### RECORD SET
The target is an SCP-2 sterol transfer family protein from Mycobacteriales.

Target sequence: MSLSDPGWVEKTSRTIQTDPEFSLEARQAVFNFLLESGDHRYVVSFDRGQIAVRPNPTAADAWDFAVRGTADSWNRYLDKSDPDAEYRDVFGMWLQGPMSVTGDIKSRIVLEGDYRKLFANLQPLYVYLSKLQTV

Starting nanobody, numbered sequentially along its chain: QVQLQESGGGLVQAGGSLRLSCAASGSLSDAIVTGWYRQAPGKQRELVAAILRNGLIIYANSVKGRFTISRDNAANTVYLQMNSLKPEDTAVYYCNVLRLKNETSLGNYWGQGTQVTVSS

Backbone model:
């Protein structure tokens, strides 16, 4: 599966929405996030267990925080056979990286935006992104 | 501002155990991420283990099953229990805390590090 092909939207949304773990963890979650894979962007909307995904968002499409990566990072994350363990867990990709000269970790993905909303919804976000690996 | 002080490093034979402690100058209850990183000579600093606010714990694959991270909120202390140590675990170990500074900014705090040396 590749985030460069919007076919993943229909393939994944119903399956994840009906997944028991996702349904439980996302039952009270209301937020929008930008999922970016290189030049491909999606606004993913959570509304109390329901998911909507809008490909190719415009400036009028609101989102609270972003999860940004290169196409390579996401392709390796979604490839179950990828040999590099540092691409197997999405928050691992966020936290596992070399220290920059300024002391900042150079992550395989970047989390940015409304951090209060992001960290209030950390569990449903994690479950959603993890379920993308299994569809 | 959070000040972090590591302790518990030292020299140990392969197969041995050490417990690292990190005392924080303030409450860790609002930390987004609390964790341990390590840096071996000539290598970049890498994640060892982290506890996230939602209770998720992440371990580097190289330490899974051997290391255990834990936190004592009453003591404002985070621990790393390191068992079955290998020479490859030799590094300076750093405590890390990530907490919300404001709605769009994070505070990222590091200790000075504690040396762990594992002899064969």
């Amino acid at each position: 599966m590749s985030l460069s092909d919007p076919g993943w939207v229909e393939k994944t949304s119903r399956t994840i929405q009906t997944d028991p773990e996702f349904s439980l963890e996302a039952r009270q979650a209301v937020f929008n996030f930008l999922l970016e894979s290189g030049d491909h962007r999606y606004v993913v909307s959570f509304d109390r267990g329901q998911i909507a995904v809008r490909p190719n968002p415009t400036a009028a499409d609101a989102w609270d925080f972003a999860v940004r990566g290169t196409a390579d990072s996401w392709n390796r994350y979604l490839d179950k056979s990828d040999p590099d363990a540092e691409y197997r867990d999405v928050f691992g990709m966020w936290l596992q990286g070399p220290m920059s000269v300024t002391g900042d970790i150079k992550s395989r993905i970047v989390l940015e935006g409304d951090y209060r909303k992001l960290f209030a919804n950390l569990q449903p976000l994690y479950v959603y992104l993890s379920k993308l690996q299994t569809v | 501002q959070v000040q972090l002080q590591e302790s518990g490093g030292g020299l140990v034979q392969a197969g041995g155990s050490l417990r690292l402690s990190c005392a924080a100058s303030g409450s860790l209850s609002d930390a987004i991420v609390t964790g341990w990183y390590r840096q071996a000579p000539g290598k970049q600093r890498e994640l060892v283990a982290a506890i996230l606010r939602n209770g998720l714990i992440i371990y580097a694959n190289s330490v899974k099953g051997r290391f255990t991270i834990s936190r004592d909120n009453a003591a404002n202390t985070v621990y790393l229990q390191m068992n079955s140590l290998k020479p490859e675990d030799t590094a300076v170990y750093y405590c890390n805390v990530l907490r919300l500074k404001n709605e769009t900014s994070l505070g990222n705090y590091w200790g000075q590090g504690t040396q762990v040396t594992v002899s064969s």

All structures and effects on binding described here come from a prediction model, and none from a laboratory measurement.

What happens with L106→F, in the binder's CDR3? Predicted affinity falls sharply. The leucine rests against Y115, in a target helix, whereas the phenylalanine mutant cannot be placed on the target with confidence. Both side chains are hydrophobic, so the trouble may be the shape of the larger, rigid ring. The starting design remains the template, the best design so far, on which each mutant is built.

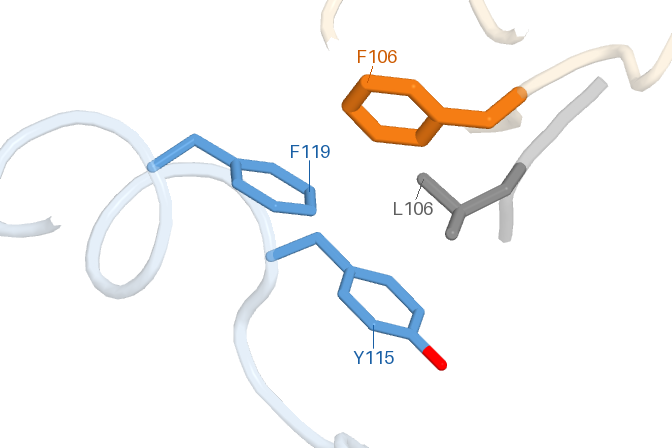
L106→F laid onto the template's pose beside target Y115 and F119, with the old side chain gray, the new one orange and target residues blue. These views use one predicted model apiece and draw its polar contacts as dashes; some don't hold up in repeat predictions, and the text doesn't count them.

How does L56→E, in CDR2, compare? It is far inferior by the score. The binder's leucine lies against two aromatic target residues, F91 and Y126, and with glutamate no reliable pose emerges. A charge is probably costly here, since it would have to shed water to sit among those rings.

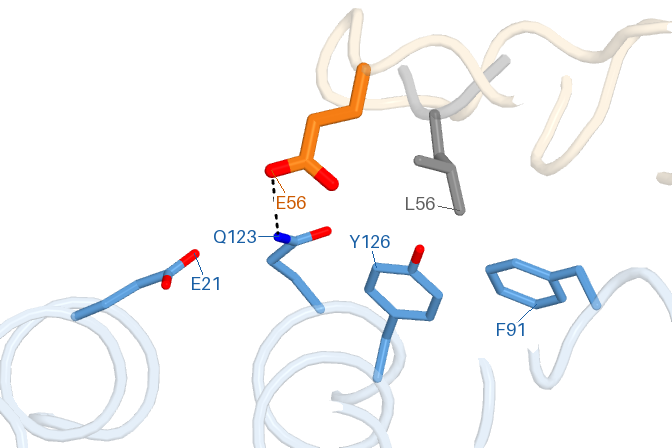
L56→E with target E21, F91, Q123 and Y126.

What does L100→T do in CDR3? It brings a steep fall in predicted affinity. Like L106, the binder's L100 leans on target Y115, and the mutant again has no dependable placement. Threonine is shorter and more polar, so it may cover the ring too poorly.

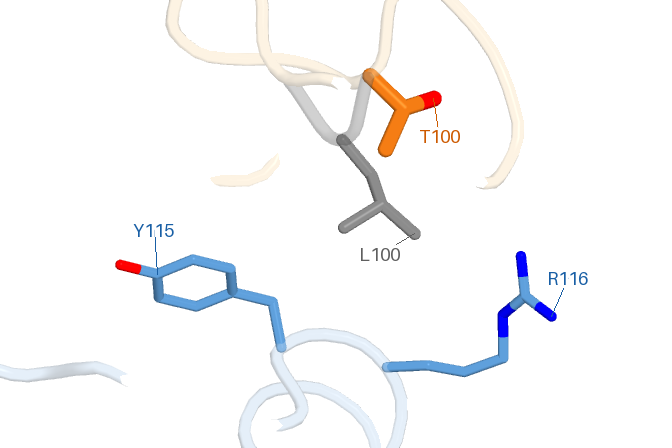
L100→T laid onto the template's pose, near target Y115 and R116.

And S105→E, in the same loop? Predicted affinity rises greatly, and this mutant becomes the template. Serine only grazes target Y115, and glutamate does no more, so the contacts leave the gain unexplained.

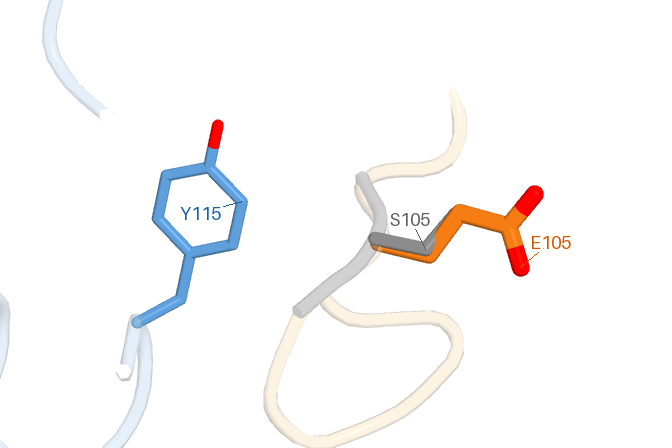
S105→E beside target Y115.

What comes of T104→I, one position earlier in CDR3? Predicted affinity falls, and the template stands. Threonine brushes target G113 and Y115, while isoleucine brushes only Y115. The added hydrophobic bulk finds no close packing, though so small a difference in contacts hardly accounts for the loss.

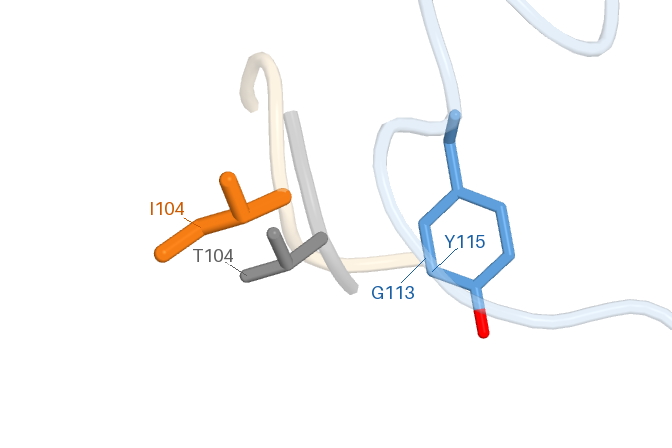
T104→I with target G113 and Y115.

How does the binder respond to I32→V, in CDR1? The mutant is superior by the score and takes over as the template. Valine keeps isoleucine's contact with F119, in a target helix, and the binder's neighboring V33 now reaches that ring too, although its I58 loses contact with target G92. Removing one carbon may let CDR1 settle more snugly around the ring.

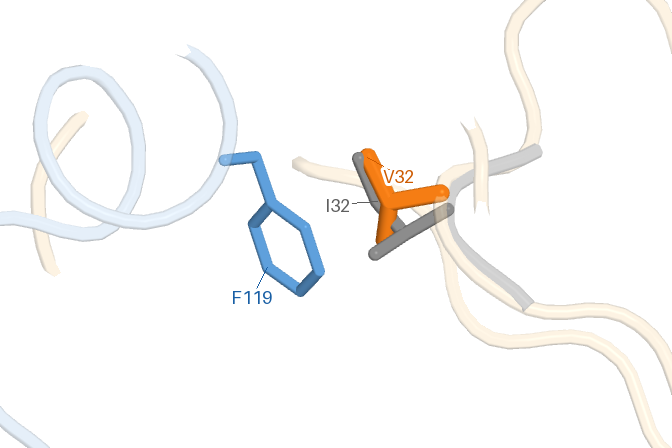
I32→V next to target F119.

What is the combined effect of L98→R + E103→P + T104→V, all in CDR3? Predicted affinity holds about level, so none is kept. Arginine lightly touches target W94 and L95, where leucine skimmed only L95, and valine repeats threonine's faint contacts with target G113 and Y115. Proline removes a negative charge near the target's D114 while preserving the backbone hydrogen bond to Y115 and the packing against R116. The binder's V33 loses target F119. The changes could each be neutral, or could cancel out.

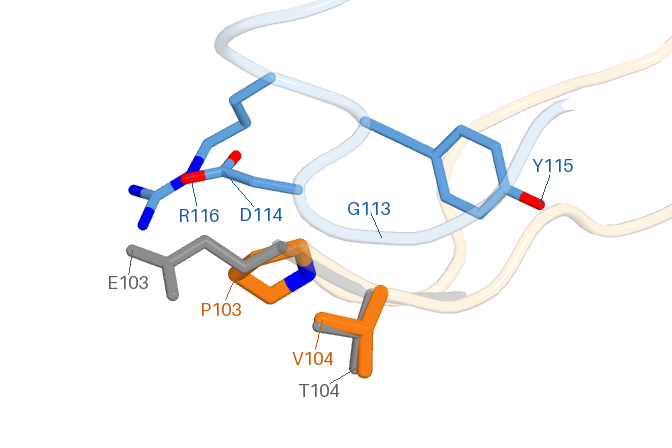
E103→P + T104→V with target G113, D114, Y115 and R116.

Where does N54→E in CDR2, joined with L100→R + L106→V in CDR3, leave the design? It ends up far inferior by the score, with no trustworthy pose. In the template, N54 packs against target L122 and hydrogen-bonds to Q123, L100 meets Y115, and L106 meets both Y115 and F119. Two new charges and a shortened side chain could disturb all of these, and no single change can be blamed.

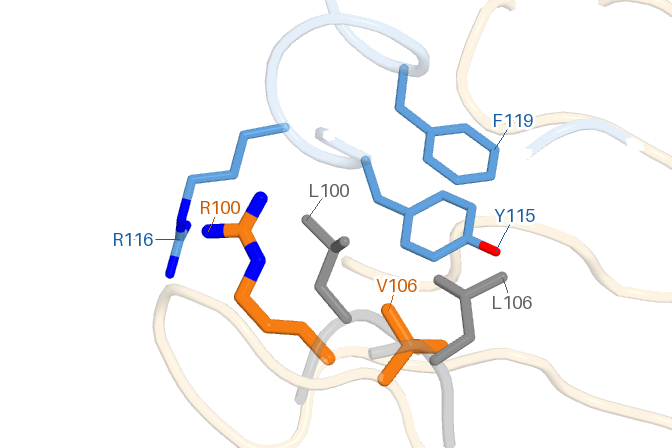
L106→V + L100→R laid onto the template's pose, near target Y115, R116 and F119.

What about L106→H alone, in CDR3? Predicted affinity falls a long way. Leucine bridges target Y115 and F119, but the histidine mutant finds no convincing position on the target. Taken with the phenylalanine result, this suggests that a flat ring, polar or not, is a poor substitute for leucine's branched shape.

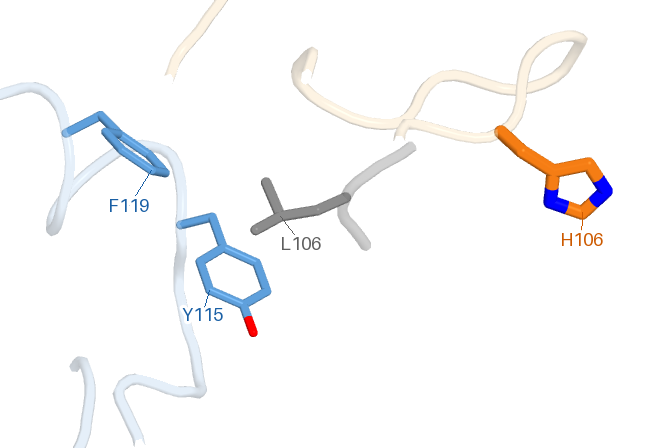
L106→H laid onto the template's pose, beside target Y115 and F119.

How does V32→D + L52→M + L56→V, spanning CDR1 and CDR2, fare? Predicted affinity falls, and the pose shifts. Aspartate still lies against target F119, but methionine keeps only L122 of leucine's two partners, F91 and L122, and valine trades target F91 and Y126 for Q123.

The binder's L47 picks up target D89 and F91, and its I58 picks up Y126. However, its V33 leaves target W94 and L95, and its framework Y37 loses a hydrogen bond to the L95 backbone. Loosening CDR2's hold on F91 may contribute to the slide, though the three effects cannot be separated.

### PROBLEM DETAILS
Could the stretch from the line with "What comes of" through the line with "L106→V + L100→R" in the listing above be restated word for word, minus the pictures?

### COMPLETED TASK
What comes of T104→I, one position earlier in CDR3? Predicted affinity falls, and the template stands. Threonine brushes target G113 and Y115, while isoleucine brushes only Y115. The added hydrophobic bulk finds no close packing, though so small a difference in contacts hardly accounts for the loss.

T104→I with target G113 and Y115.

How does the binder respond to I32→V, in CDR1? The mutant is superior by the score and takes over as the template. Valine keeps isoleucine's contact with F119, in a target helix, and the binder's neighboring V33 now reaches that ring too, although its I58 loses contact with target G92. Removing one carbon may let CDR1 settle more snugly around the ring.

I32→V next to target F119.

What is the combined effect of L98→R + E103→P + T104→V, all in CDR3? Predicted affinity holds about level, so none is kept. Arginine lightly touches target W94 and L95, where leucine skimmed only L95, and valine repeats threonine's faint contacts with target G113 and Y115. Proline removes a negative charge near the target's D114 while preserving the backbone hydrogen bond to Y115 and the packing against R116. The binder's V33 loses target F119. The changes could each be neutral, or could cancel out.

E103→P + T104→V with target G113, D114, Y115 and R116.

Where does N54→E in CDR2, joined with L100→R + L106→V in CDR3, leave the design? It ends up far inferior by the score, with no trustworthy pose. In the template, N54 packs against target L122 and hydrogen-bonds to Q123, L100 meets Y115, and L106 meets both Y115 and F119. Two new charges and a shortened side chain could disturb all of these, and no single change can be blamed.

L106→V + L100→R laid onto the template's pose, near target Y115, R116 and F119.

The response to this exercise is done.